Please write out only the lines from the line with "Binder edit D100Q" to the line with "Binder edit S54D", inclusive, exactly as they stand below, without the pictures.

(Source material Opens)

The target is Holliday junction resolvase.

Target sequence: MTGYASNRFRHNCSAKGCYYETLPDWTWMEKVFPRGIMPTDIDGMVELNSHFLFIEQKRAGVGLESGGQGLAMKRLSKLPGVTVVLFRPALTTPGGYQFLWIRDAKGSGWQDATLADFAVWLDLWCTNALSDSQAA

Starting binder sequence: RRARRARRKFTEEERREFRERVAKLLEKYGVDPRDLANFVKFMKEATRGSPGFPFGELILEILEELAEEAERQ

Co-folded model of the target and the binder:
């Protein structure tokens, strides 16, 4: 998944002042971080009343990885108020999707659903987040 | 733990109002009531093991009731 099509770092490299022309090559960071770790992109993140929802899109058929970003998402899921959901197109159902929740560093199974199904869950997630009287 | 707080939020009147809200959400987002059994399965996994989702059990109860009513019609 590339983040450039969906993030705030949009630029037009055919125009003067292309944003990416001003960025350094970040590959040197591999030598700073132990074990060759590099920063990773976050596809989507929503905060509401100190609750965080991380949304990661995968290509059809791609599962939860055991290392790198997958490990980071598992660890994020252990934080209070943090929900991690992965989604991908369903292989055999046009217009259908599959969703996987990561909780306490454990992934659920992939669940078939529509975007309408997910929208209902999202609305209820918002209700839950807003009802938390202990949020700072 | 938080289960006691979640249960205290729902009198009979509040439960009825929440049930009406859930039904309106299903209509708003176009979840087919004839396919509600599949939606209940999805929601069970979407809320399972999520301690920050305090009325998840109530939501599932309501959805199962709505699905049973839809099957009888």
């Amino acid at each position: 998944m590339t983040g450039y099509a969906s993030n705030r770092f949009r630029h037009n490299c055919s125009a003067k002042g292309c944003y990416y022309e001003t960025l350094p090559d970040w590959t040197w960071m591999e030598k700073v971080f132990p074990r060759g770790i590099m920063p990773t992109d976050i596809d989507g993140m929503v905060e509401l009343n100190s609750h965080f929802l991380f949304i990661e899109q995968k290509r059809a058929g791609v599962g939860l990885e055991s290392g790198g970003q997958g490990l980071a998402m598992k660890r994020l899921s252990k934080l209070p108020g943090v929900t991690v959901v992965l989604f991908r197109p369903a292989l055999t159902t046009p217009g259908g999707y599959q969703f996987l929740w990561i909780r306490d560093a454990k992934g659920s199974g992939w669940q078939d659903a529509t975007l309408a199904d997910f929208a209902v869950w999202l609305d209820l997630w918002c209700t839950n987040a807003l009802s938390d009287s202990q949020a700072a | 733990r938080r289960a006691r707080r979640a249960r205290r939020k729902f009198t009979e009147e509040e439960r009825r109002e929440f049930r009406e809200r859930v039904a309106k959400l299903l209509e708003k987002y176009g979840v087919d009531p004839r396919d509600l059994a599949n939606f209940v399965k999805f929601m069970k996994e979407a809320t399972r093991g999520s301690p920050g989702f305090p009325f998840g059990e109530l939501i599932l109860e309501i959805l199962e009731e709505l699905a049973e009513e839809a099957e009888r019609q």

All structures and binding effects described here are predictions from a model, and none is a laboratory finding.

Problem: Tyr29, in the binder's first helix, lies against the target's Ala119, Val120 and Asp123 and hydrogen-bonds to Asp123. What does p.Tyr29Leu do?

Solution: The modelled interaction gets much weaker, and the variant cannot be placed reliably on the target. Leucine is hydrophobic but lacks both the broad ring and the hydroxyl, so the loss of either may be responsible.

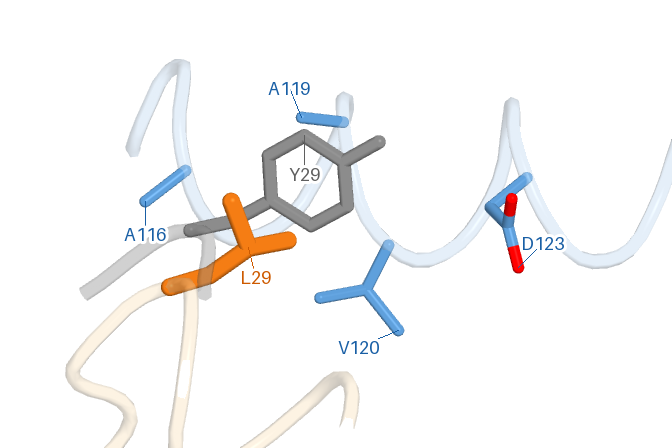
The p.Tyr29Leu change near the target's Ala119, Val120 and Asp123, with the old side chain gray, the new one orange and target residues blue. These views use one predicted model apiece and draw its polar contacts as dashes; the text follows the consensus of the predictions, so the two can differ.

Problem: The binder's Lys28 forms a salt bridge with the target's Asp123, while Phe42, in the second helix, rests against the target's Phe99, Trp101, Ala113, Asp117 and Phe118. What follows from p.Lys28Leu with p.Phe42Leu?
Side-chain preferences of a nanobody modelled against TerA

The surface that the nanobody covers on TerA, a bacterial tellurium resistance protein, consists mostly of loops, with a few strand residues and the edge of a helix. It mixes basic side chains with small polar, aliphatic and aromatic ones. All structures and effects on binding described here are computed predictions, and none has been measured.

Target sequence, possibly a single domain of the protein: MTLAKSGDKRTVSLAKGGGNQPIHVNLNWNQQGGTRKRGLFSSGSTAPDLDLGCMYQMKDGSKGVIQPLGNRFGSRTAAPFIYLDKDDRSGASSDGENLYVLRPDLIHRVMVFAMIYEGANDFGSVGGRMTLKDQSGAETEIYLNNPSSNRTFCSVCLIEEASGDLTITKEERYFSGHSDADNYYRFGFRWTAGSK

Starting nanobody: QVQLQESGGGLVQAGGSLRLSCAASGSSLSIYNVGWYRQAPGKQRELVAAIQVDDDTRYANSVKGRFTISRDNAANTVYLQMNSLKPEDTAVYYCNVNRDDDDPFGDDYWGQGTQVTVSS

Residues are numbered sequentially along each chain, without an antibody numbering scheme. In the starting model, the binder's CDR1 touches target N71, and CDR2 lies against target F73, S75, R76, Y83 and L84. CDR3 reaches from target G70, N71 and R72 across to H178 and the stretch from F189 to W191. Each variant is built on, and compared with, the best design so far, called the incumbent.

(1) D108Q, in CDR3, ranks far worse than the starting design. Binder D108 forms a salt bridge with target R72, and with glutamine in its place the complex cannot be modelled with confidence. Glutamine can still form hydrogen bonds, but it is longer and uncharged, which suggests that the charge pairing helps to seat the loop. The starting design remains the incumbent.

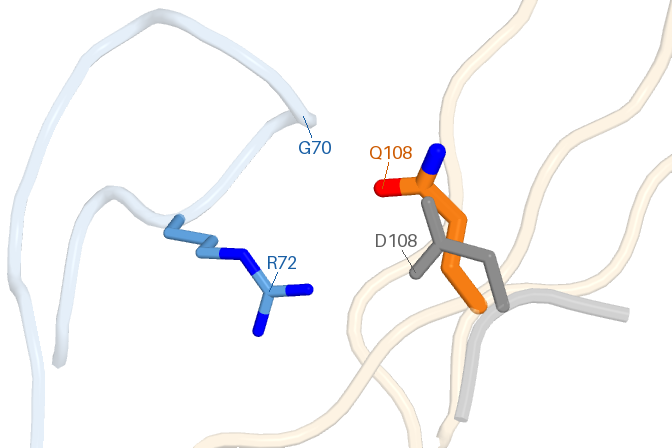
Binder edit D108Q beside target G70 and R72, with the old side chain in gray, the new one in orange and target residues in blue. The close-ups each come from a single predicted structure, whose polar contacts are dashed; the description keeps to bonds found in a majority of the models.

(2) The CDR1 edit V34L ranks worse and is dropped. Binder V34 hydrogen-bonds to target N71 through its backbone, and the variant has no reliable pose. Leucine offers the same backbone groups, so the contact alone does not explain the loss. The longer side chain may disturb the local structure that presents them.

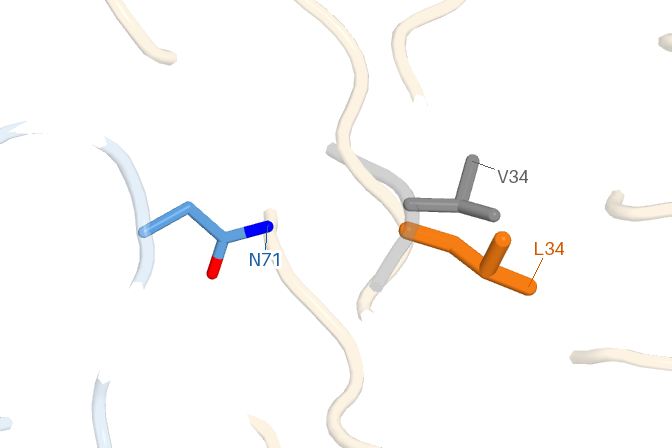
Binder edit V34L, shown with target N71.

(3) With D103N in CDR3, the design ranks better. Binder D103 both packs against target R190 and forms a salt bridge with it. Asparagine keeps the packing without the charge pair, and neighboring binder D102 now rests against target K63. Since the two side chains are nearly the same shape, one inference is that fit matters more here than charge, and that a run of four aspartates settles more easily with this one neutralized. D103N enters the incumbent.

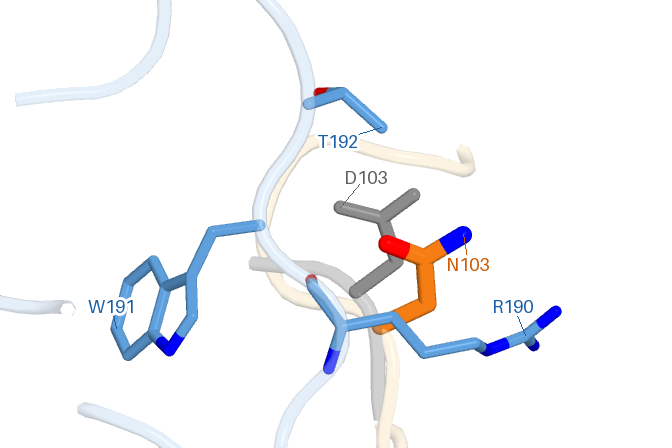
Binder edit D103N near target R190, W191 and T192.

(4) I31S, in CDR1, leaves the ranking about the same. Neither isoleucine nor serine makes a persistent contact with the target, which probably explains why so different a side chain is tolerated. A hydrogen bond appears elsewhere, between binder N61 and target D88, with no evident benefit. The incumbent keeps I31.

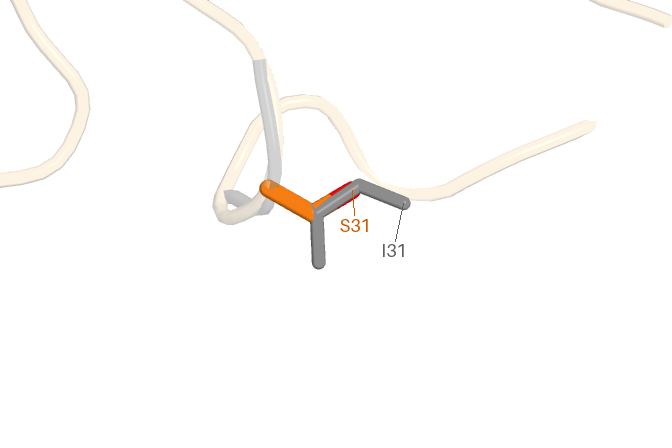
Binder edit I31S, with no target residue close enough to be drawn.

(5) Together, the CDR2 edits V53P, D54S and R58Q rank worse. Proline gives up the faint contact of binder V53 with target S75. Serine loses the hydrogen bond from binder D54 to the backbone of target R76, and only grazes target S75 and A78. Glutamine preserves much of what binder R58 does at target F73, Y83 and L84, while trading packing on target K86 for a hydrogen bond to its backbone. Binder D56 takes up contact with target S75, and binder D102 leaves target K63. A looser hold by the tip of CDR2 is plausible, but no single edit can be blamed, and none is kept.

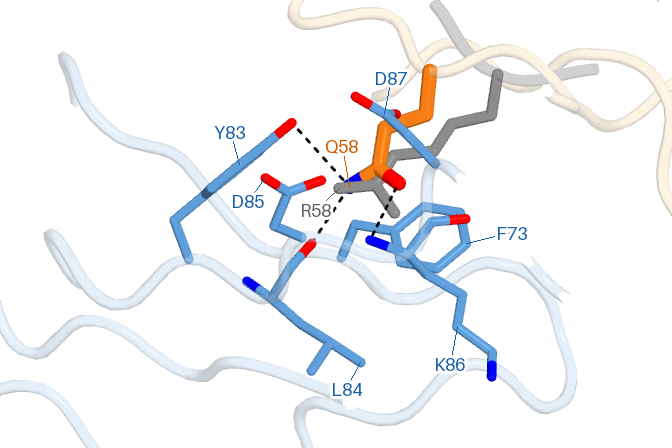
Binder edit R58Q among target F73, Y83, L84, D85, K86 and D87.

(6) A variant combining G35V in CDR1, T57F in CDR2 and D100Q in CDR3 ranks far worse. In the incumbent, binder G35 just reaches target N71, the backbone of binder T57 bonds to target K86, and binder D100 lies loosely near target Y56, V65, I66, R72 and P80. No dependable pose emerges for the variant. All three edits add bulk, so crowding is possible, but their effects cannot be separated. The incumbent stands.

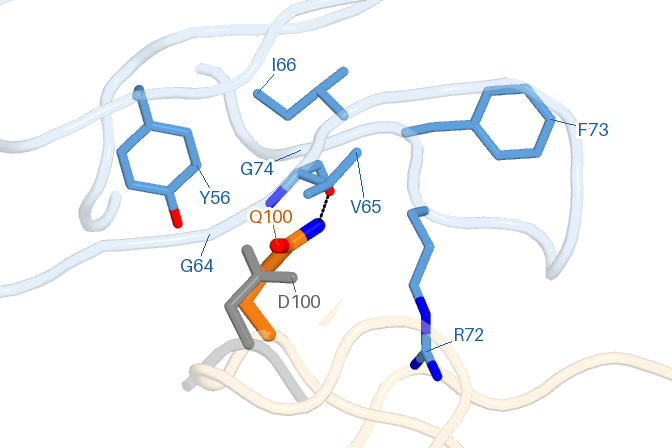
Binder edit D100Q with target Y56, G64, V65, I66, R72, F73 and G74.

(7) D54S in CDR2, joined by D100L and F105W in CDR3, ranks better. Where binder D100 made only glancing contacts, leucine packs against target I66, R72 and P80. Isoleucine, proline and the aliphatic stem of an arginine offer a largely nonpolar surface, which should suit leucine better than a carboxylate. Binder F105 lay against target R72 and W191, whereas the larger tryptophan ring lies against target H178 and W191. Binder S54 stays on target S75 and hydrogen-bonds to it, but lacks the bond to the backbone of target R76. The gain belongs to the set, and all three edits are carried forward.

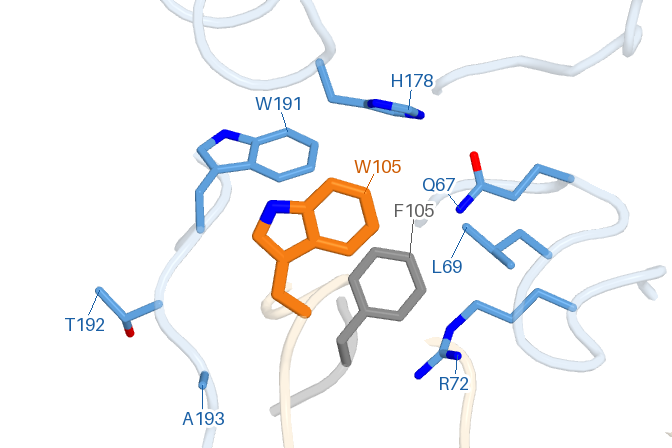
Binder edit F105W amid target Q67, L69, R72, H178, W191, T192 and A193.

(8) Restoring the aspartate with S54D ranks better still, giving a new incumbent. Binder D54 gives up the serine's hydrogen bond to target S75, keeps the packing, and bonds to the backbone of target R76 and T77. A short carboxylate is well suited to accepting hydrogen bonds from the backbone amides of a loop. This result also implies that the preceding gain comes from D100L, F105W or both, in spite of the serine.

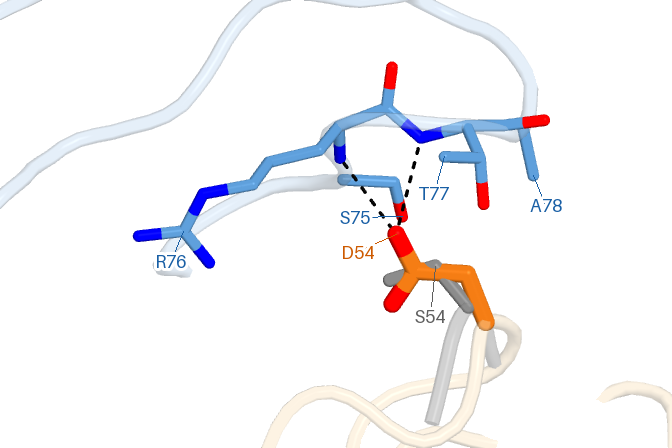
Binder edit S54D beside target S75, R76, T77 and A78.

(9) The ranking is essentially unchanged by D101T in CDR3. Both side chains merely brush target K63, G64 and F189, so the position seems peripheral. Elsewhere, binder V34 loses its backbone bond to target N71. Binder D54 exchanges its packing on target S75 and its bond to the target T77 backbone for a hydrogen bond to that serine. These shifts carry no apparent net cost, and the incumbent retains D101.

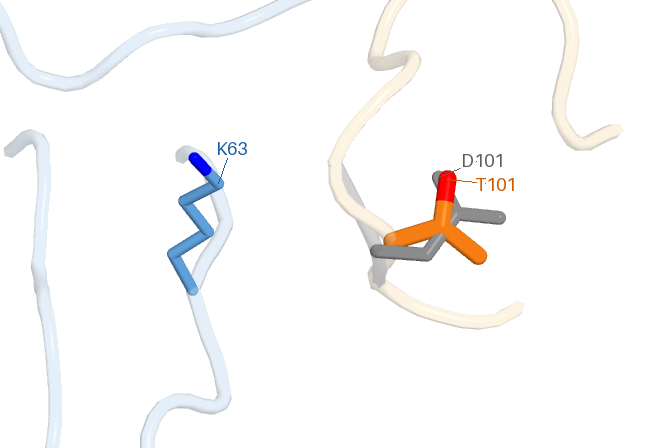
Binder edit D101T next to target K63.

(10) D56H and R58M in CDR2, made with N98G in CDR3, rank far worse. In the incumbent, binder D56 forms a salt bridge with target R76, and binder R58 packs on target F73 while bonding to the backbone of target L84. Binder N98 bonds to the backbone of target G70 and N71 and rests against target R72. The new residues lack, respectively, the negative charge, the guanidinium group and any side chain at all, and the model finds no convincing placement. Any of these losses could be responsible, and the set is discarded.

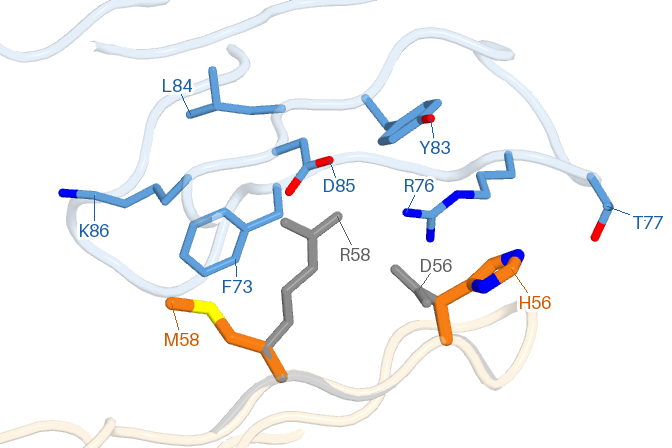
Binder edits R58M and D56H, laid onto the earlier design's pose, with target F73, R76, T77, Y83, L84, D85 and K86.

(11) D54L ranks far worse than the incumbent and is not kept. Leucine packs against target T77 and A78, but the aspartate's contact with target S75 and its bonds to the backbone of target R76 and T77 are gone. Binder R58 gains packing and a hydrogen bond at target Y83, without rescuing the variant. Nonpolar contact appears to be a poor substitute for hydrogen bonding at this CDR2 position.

(Source material Closes)

◆ **Output for this exercise**
Binder edit D100Q with target Y56, G64, V65, I66, R72, F73 and G74.

(7) D54S in CDR2, joined by D100L and F105W in CDR3, ranks better. Where binder D100 made only glancing contacts, leucine packs against target I66, R72 and P80. Isoleucine, proline and the aliphatic stem of an arginine offer a largely nonpolar surface, which should suit leucine better than a carboxylate. Binder F105 lay against target R72 and W191, whereas the larger tryptophan ring lies against target H178 and W191. Binder S54 stays on target S75 and hydrogen-bonds to it, but lacks the bond to the backbone of target R76. The gain belongs to the set, and all three edits are carried forward.

Binder edit F105W amid target Q67, L69, R72, H178, W191, T192 and A193.

(8) Restoring the aspartate with S54D ranks better still, giving a new incumbent. Binder D54 gives up the serine's hydrogen bond to target S75, keeps the packing, and bonds to the backbone of target R76 and T77. A short carboxylate is well suited to accepting hydrogen bonds from the backbone amides of a loop. This result also implies that the preceding gain comes from D100L, F105W or both, in spite of the serine.

Binder edit S54D beside target S75, R76, T77 and A78.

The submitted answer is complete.